Your answer should consist of each line below that contains the string "TerD".

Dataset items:
● ● ● ● ● ● ●

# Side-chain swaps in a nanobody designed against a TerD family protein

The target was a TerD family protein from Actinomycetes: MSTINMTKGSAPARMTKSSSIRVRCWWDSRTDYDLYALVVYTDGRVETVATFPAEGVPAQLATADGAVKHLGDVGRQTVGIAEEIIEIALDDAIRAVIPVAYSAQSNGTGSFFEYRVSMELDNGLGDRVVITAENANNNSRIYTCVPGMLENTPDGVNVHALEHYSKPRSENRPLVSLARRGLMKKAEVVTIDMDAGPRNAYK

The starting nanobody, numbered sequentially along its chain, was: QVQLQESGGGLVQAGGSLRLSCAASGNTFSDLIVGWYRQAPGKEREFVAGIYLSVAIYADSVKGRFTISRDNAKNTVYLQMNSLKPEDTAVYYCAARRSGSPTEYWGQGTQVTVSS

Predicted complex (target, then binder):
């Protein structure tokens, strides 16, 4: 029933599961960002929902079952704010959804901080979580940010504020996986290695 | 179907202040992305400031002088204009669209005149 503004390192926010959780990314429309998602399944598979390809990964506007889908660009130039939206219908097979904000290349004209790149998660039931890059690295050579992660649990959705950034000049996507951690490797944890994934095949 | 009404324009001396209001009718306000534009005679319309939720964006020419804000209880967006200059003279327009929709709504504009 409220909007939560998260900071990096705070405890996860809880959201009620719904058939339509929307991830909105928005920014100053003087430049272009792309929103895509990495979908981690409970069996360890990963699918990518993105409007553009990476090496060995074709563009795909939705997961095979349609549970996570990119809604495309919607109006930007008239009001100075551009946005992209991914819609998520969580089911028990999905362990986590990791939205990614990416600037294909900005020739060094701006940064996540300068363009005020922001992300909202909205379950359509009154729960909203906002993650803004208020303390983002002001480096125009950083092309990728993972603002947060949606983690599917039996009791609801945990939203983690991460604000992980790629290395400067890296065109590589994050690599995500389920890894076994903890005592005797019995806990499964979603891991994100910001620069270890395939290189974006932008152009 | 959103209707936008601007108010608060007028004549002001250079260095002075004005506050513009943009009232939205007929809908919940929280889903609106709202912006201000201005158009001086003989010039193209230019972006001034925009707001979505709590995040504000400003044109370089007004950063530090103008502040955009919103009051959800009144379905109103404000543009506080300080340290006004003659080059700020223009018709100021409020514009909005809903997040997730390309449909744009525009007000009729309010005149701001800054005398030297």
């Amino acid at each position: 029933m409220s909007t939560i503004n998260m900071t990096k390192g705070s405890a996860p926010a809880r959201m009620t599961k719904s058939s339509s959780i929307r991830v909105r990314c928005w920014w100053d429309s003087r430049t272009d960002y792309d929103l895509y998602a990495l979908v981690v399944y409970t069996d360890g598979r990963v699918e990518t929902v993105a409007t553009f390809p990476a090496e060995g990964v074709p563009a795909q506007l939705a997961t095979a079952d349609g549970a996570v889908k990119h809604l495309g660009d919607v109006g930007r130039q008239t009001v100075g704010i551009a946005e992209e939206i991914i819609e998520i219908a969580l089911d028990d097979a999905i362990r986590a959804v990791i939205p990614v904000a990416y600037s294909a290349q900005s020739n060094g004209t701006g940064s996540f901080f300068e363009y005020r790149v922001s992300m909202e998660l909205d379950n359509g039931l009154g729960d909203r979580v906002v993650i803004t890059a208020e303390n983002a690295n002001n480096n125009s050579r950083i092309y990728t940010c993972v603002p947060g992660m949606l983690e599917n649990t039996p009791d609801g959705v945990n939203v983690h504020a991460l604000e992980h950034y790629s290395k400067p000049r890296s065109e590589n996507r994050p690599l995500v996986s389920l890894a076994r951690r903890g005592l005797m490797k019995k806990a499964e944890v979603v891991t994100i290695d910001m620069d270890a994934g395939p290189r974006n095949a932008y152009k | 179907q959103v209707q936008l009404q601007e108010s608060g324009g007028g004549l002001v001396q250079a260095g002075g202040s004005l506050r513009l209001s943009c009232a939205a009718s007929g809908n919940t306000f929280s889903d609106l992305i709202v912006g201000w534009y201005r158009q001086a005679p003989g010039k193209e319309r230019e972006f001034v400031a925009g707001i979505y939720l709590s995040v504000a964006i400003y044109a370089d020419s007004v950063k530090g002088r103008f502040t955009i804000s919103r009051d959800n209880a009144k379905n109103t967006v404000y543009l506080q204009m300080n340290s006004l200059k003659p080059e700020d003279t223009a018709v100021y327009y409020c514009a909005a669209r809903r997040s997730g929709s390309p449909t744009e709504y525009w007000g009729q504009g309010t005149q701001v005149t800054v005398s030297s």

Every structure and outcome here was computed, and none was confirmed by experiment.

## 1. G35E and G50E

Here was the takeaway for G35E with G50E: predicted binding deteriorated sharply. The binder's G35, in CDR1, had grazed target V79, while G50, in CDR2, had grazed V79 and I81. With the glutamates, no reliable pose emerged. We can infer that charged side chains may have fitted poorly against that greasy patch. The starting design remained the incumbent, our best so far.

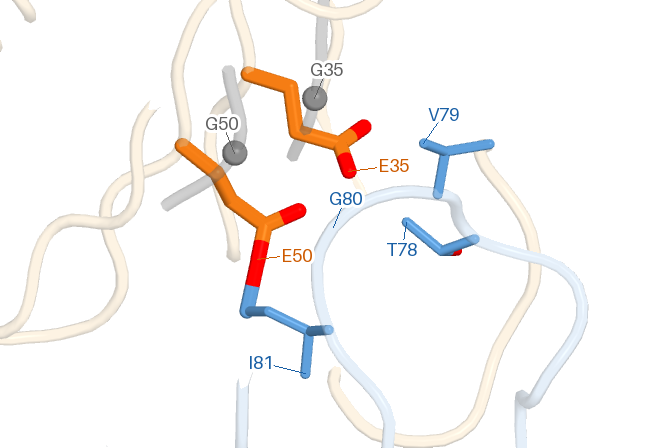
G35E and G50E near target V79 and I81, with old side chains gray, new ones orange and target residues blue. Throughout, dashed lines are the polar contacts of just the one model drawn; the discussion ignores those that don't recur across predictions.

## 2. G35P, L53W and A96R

● ● ● ● ● ● ●

# Output for this exercise:
# Side-chain swaps in a nanobody designed against a TerD family protein
The target was a TerD family protein from Actinomycetes: MSTINMTKGSAPARMTKSSSIRVRCWWDSRTDYDLYALVVYTDGRVETVATFPAEGVPAQLATADGAVKHLGDVGRQTVGIAEEIIEIALDDAIRAVIPVAYSAQSNGTGSFFEYRVSMELDNGLGDRVVITAENANNNSRIYTCVPGMLENTPDGVNVHALEHYSKPRSENRPLVSLARRGLMKKAEVVTIDMDAGPRNAYK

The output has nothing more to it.